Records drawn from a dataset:
_ _ _ _ _ _ _

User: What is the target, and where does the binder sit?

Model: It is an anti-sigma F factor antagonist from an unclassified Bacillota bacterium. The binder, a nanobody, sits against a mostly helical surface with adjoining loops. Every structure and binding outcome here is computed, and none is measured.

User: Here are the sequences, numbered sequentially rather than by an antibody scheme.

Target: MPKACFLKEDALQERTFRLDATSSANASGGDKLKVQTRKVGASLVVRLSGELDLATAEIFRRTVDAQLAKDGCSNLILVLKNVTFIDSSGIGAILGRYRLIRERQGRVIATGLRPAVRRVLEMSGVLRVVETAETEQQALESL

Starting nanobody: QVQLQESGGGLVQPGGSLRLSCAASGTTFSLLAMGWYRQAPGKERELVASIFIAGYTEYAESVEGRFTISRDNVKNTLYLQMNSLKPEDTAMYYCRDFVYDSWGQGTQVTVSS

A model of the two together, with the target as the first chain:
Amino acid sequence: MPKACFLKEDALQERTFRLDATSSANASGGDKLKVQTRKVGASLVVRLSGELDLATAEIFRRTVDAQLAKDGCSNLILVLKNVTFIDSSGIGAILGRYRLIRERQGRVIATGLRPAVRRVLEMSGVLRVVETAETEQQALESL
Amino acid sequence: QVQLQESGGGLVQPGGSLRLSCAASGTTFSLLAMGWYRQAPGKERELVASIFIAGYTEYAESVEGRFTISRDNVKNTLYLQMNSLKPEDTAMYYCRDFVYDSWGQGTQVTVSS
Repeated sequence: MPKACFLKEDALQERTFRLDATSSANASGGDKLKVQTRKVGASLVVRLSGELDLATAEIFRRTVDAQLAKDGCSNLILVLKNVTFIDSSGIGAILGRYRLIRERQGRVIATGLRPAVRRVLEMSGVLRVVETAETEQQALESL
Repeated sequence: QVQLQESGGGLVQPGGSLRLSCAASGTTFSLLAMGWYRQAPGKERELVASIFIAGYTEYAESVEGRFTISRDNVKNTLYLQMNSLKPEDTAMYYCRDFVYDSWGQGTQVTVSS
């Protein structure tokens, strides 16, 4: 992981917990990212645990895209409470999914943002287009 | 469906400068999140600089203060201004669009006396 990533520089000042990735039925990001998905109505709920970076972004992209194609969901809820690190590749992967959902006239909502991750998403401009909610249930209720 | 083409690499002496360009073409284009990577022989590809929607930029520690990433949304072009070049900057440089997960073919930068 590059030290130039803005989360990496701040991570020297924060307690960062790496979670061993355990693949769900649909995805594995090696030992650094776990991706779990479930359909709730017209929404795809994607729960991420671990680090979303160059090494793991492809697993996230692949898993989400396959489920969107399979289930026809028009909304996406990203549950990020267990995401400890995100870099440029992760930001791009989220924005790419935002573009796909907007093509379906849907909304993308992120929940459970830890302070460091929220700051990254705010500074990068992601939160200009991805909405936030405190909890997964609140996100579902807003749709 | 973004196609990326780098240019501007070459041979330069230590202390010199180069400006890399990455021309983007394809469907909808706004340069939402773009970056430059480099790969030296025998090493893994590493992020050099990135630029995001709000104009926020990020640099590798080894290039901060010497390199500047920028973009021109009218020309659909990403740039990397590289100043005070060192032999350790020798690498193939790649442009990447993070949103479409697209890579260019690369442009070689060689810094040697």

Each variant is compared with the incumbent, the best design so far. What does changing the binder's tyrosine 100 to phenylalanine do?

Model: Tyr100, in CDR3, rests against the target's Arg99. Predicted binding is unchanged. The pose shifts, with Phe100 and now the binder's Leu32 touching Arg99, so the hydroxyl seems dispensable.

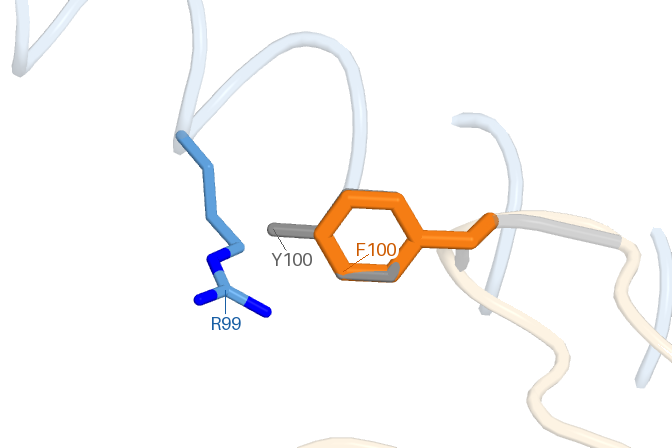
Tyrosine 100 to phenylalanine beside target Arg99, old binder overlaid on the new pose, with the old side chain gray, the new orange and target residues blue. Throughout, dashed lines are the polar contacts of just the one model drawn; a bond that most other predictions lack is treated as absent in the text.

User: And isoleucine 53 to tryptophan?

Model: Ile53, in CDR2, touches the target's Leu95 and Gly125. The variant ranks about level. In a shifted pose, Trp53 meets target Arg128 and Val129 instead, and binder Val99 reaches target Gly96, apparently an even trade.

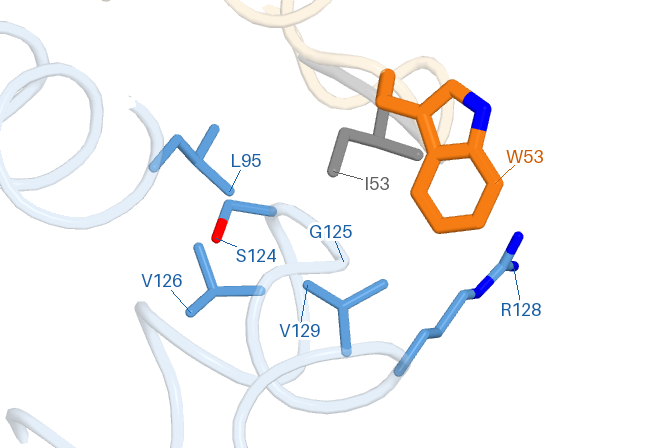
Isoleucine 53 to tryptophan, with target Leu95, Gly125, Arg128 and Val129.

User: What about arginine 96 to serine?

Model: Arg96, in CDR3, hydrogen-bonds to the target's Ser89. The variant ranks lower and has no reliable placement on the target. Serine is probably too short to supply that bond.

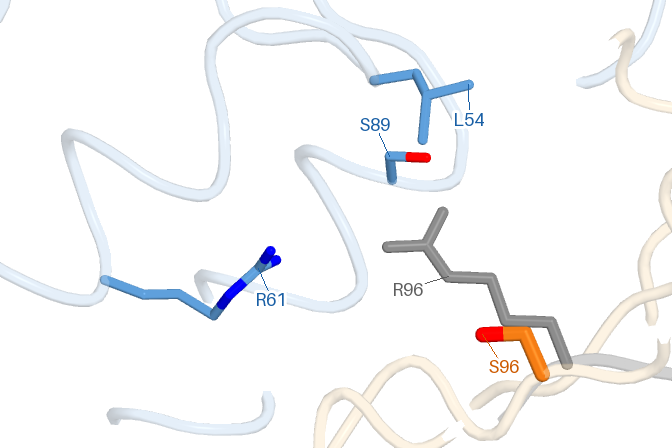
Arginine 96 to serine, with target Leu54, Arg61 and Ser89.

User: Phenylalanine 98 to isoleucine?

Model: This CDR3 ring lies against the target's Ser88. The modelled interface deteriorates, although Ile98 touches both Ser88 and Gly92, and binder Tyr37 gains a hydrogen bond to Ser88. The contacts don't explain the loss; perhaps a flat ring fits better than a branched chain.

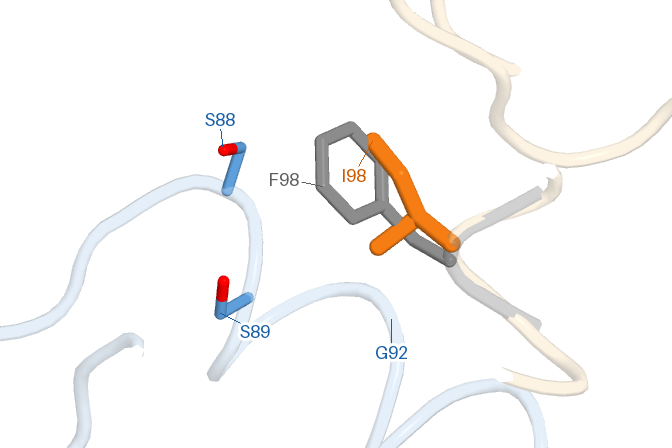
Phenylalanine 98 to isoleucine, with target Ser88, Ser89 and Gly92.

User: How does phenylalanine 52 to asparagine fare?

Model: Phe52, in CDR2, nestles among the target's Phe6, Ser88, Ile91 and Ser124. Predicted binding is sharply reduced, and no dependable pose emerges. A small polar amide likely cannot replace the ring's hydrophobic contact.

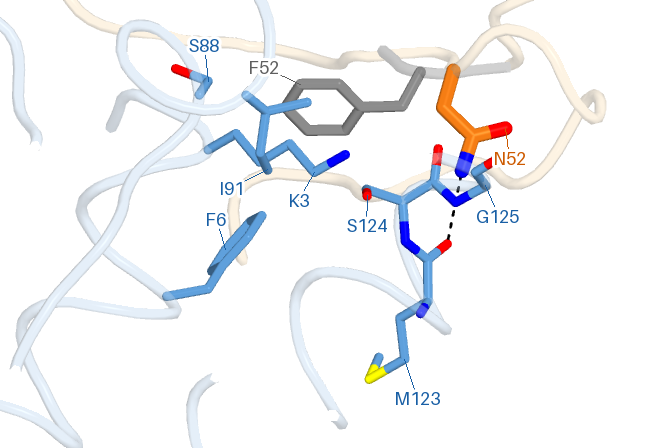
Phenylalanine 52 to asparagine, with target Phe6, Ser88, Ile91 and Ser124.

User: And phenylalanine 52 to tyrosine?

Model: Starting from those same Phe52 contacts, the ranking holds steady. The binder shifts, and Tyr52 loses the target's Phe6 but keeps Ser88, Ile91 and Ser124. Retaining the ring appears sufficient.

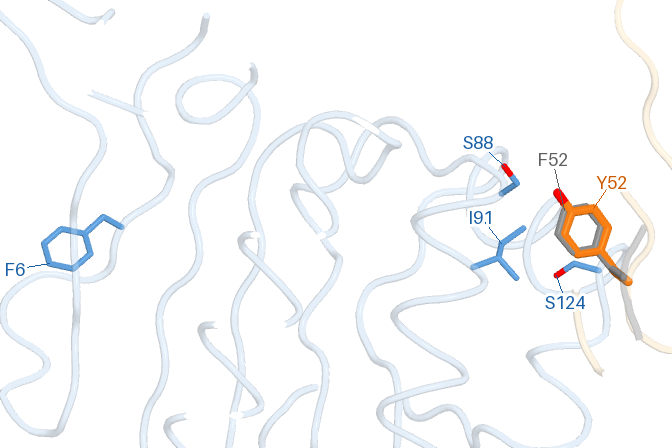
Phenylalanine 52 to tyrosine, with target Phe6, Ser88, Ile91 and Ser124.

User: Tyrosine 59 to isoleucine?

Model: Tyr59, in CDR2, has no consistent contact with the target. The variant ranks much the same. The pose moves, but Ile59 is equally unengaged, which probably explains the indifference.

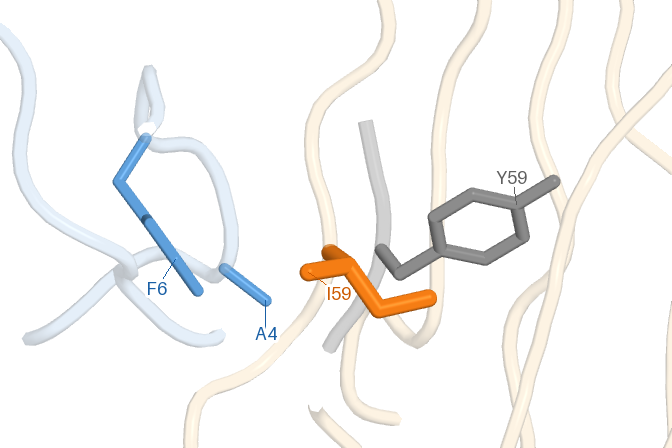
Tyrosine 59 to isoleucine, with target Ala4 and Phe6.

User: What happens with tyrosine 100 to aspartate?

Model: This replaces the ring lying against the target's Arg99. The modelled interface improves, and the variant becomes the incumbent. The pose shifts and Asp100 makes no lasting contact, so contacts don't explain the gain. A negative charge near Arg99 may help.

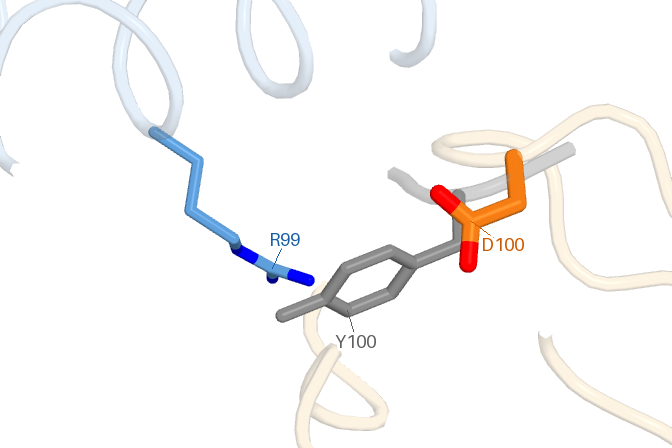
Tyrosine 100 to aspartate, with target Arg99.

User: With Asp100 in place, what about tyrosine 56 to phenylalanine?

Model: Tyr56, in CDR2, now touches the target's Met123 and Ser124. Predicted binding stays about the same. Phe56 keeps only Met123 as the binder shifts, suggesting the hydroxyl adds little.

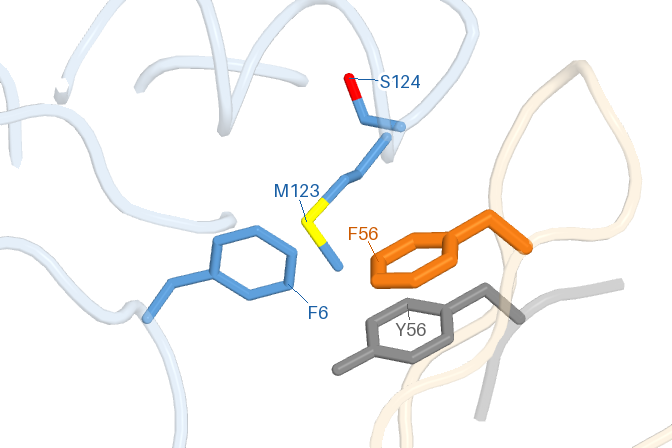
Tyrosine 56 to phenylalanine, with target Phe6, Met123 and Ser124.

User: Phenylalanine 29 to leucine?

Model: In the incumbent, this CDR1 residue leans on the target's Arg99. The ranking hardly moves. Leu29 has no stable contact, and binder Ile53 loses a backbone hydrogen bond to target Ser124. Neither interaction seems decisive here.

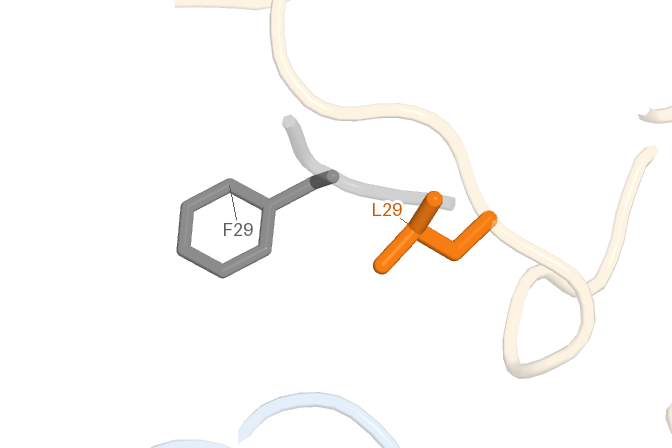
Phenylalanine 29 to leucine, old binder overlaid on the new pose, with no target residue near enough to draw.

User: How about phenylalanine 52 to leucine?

_ _ _ _ _ _ _

# Problem to solve
Only a number is wanted here: the tally of lines in the entries that include the word "Repeated".

# Written answer
2